Vatandaşın bankalara olan borcu trilyonlara ulaşmıştır.
Her yıl yeni icra daireleri açılmakta, mahkemelerde icra dosyalarını koyacak yer bulunamamaktadır.
İnsanlar kira ödeyemiyor, faturalarını karşılayamıyor, çocuklarını okula göndermekte zorlanıyor.
“Paramız yok” diyorlar.
Daha önce de söyledik: Bir şey yapamıyorsanız, en azından sarayı kapatın.
Sarayın bir günlük harcaması;
3 binden fazla asgari ücretlinin,
4.500’den fazla emeklinin maaşına eşittir.
Daha önce de söyledik: Öncelikle sarayı kapatın; bu kaynakları çalışanlara, emeklilere, memurlara ve çiftçilere verin.
İktidarın açıkladığı asgari ücreti kabul etmiyoruz, reddediyoruz.
Sadaka istemiyoruz.
Geçinmek istiyoruz.
Sadaka istemiyoruz, insanca yaşamak istiyoruz.
Sadaka istemiyoruz, hakkımızı istiyoruz.
Çalışanları, emeklileri, çiftçileri, çay üreticilerini ve gençleri açlığa, yoksulluğa ve işsizliğe mahkûm eden bu karara karşı tepkisiz kalmayacağız.
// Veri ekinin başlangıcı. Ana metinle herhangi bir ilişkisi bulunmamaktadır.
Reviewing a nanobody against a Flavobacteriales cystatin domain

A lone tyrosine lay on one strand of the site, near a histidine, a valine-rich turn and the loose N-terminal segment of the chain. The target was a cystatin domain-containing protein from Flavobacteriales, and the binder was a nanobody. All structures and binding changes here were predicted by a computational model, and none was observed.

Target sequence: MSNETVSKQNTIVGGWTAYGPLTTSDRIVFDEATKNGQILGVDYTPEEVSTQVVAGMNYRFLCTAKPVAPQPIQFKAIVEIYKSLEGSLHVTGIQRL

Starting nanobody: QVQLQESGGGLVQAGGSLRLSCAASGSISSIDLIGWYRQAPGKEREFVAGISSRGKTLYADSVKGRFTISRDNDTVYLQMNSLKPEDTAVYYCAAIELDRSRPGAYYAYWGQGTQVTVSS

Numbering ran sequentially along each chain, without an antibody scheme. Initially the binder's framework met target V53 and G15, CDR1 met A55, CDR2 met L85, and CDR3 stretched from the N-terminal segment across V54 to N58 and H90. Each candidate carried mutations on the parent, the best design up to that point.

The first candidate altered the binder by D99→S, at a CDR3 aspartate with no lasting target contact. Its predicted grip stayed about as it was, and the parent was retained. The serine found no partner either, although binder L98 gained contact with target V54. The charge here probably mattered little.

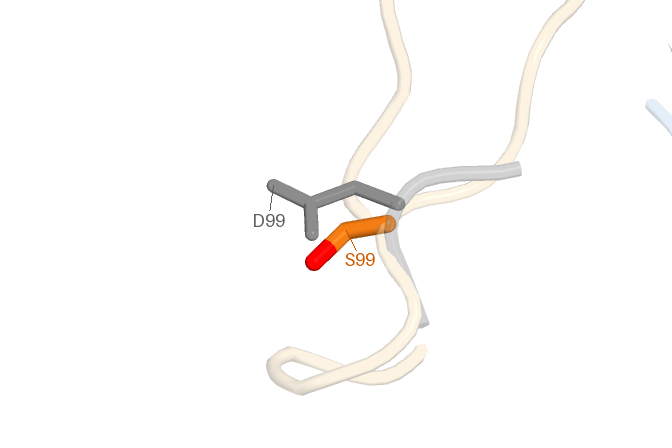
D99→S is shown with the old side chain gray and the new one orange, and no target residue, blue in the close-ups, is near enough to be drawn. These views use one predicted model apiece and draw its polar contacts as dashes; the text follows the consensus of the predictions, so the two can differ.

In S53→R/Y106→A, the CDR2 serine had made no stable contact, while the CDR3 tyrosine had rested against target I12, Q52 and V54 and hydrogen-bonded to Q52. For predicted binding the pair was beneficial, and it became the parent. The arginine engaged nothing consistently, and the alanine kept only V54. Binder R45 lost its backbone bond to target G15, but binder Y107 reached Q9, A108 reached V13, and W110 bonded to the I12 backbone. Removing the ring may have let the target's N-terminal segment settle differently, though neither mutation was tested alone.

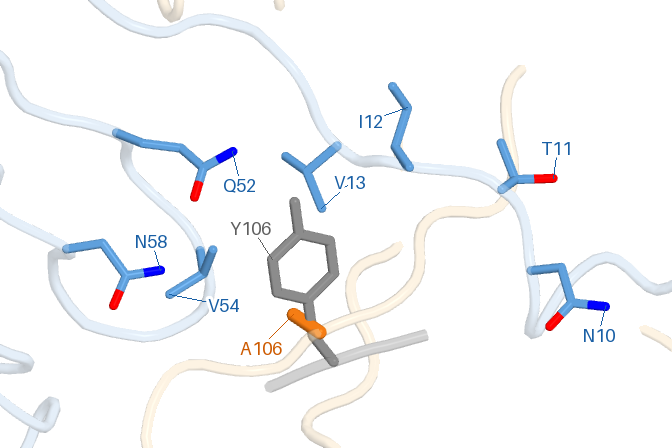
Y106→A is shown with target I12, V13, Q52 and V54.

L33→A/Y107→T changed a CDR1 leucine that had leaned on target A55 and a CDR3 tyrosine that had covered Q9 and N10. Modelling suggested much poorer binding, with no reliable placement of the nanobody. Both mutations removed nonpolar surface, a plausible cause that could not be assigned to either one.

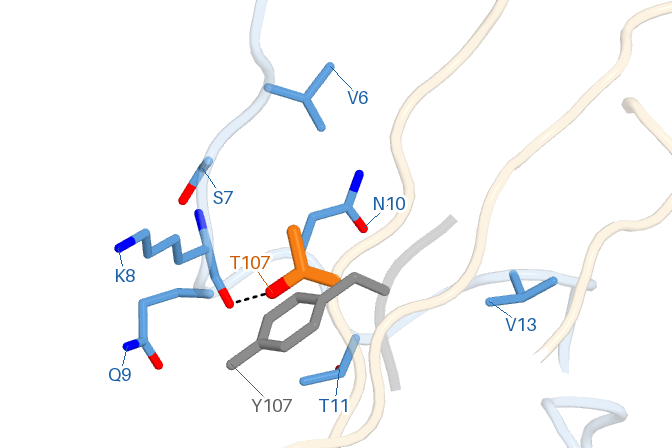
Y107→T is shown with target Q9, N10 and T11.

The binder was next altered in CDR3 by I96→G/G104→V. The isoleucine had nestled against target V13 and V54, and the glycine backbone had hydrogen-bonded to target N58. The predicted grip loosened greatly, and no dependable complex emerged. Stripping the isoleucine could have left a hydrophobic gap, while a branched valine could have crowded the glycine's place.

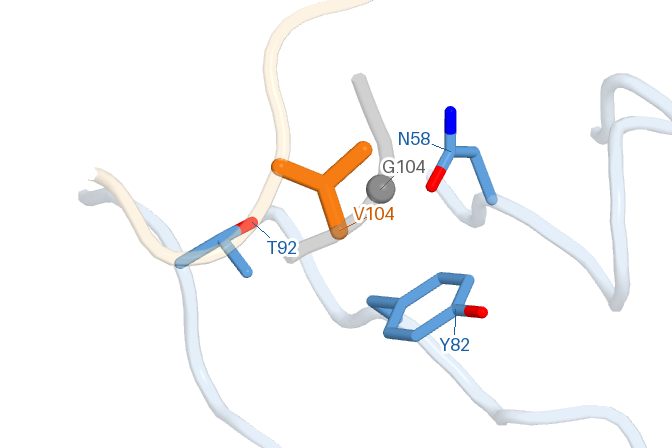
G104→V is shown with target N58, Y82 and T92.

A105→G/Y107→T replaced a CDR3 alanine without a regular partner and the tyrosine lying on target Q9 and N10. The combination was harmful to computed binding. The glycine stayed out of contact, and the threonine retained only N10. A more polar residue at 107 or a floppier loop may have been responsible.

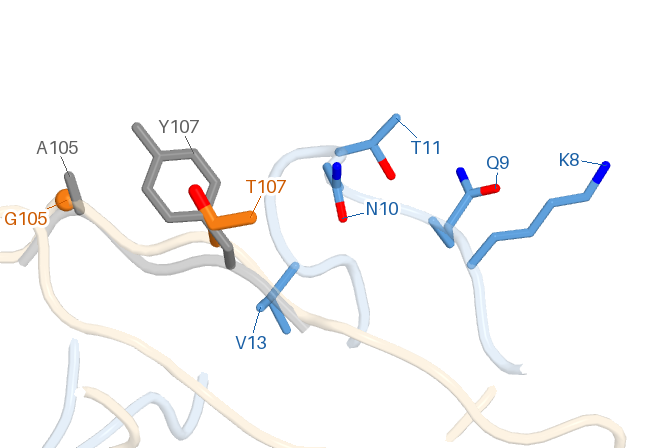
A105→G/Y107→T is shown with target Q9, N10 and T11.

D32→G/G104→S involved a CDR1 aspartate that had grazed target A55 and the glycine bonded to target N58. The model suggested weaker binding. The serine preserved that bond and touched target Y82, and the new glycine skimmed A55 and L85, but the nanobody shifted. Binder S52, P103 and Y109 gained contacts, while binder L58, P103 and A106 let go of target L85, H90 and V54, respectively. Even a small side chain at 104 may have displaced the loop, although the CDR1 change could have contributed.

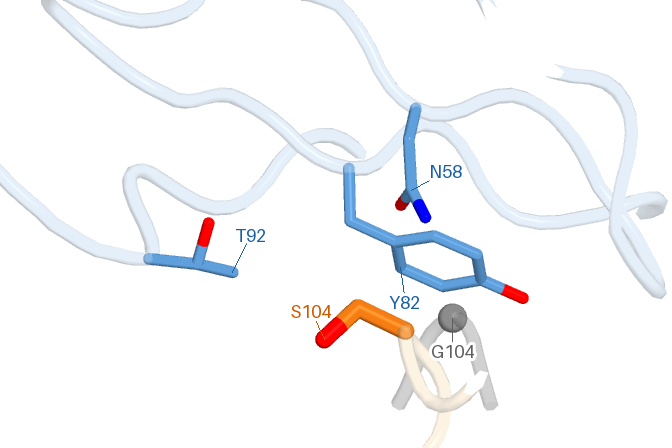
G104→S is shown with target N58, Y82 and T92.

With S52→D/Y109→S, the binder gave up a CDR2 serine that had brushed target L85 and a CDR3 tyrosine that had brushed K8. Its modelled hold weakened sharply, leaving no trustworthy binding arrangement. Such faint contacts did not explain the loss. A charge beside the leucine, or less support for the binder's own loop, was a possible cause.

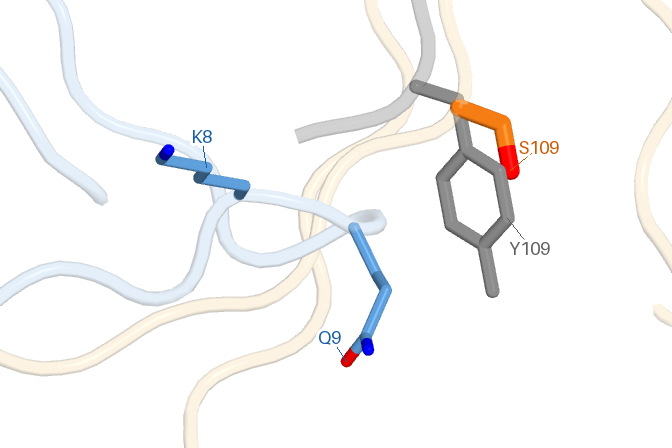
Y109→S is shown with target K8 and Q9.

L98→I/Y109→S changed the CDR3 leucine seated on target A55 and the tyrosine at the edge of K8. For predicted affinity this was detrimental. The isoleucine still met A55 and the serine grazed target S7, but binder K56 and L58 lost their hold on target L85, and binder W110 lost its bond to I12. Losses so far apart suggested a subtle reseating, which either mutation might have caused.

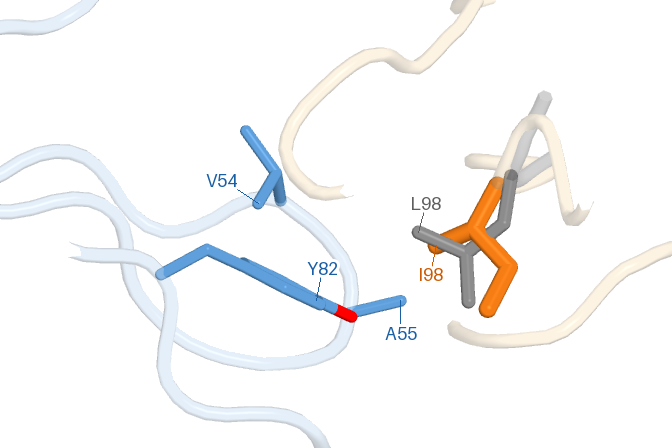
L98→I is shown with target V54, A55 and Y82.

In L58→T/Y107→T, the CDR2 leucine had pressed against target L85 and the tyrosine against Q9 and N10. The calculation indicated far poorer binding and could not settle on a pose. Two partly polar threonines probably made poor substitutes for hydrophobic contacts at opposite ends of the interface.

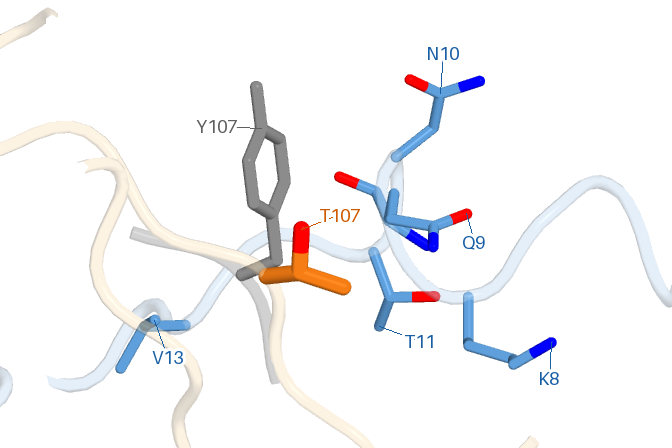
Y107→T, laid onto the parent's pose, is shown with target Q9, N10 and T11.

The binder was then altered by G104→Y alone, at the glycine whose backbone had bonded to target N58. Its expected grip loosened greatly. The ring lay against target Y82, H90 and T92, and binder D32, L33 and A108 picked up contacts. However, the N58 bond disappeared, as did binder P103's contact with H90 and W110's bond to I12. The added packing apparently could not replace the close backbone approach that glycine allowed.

Hakkımızı arayacağız, geleceğimize sahip çıkacağız.
Halkımızın refah ve güvenlik içinde yaşayacağı bir ülkeyi inşa etmek hepimizin görevidir.
İktidara buradan sesleniyoruz:
23 yılda ülkeyi borç batağına soktunuz; çalışanları, emeklileri, memurları ve çiftçileri açlık sınırının altında yaşamaya mahkûm ettiniz.
Artık yeter!
Hemen seçim istiyoruz.
Gelin, kaçmayın.
Erken seçim kararı alın, halkımıza çektirdiğiniz bu sıkıntılara son verelim.
Daha önce de söylediğimiz gibi:
Asgari ücret en az 39.000 TL olmalıdır.
Emekli maaşları da en az asgari ücret düzeyine çıkarılmalıdır.
Bir kez daha söylüyoruz:
Geçim yoksa, seçim var!
Açlığı ve yoksulluğu yenmenin yolu güçlü şekilde itiraz etmektir. Bu da ancak hep birlikte mücadele etmekle mümkündür.
O nedenle diyoruz ki:
Kurtuluş yok tek başına; ya hep beraber, ya hiçbirimiz!
Gençlerin dediği gibi:
“Geleceğimiz yoksa, korkumuz da yok!”